● **Your instructions**
Extract all lines from the data beneath that include the word "MKNFKEVLRKYVEELAEEYKDDEDIVEKVMIRVQFFLKFLGFDEKLSEEEIEELVEIAVKRVQ".

:: Input for this task ::

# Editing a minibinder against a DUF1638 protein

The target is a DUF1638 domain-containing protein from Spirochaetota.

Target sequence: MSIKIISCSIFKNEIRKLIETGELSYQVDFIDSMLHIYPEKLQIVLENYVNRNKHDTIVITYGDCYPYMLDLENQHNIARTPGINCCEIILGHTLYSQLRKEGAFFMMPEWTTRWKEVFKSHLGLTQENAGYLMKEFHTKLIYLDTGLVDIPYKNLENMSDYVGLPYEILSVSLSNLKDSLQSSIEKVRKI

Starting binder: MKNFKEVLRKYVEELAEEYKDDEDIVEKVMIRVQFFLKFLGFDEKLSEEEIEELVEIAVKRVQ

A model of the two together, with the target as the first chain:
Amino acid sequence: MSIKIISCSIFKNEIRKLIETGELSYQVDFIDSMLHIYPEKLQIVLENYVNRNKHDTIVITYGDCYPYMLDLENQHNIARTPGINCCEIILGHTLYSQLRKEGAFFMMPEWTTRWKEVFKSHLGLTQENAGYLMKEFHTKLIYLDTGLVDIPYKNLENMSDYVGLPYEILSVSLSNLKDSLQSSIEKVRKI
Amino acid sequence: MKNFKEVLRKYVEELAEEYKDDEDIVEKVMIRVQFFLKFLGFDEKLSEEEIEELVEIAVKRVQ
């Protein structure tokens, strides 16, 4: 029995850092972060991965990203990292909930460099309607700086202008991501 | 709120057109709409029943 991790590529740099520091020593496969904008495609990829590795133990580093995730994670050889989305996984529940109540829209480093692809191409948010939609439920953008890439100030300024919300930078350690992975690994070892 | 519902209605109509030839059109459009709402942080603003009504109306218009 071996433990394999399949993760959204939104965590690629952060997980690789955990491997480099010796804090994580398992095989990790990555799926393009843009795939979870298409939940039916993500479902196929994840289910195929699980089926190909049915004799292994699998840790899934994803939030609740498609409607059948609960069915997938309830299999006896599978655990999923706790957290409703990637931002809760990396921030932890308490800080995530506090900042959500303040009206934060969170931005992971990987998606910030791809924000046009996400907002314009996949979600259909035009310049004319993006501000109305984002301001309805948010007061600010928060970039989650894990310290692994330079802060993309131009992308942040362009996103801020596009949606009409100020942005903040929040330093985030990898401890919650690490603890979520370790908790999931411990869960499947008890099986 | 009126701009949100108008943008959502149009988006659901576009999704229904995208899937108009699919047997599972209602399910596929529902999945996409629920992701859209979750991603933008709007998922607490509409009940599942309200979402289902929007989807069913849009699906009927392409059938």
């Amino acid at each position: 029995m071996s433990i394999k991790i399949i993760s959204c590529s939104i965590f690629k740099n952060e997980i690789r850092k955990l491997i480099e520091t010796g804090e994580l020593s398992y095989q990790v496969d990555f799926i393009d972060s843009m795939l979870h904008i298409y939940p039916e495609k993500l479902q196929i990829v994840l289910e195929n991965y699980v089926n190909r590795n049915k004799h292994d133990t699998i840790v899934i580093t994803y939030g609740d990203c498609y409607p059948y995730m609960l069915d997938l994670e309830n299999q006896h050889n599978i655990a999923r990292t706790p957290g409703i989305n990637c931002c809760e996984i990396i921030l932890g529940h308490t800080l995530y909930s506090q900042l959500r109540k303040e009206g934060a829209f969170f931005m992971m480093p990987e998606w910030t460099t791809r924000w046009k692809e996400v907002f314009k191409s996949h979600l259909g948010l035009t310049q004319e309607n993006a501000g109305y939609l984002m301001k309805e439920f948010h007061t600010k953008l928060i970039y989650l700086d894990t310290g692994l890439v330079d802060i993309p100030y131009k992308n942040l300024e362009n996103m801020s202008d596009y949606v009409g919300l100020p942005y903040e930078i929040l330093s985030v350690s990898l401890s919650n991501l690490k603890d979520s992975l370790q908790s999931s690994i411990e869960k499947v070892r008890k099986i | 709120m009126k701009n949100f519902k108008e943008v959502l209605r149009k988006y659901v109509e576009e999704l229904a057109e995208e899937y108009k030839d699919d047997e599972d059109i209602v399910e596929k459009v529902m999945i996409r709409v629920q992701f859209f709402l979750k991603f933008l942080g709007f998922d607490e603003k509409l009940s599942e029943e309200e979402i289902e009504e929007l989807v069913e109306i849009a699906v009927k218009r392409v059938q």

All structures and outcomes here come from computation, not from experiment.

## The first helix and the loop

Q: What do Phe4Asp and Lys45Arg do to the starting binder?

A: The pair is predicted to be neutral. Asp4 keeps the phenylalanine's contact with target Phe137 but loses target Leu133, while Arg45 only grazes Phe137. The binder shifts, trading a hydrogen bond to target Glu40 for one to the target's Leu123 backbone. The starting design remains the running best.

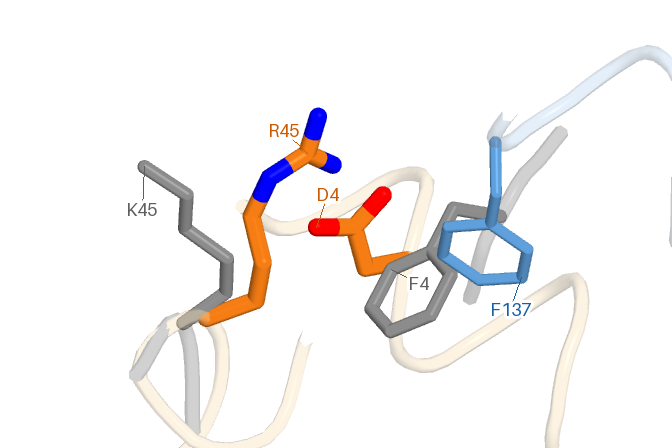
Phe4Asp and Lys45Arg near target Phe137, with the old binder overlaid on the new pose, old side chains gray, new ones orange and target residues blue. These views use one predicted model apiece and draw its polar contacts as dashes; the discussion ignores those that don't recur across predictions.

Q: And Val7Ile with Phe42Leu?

:::

● **Reply to the task**
Starting binder: MKNFKEVLRKYVEELAEEYKDDEDIVEKVMIRVQFFLKFLGFDEKLSEEEIEELVEIAVKRVQ
Amino acid sequence: MKNFKEVLRKYVEELAEEYKDDEDIVEKVMIRVQFFLKFLGFDEKLSEEEIEELVEIAVKRVQ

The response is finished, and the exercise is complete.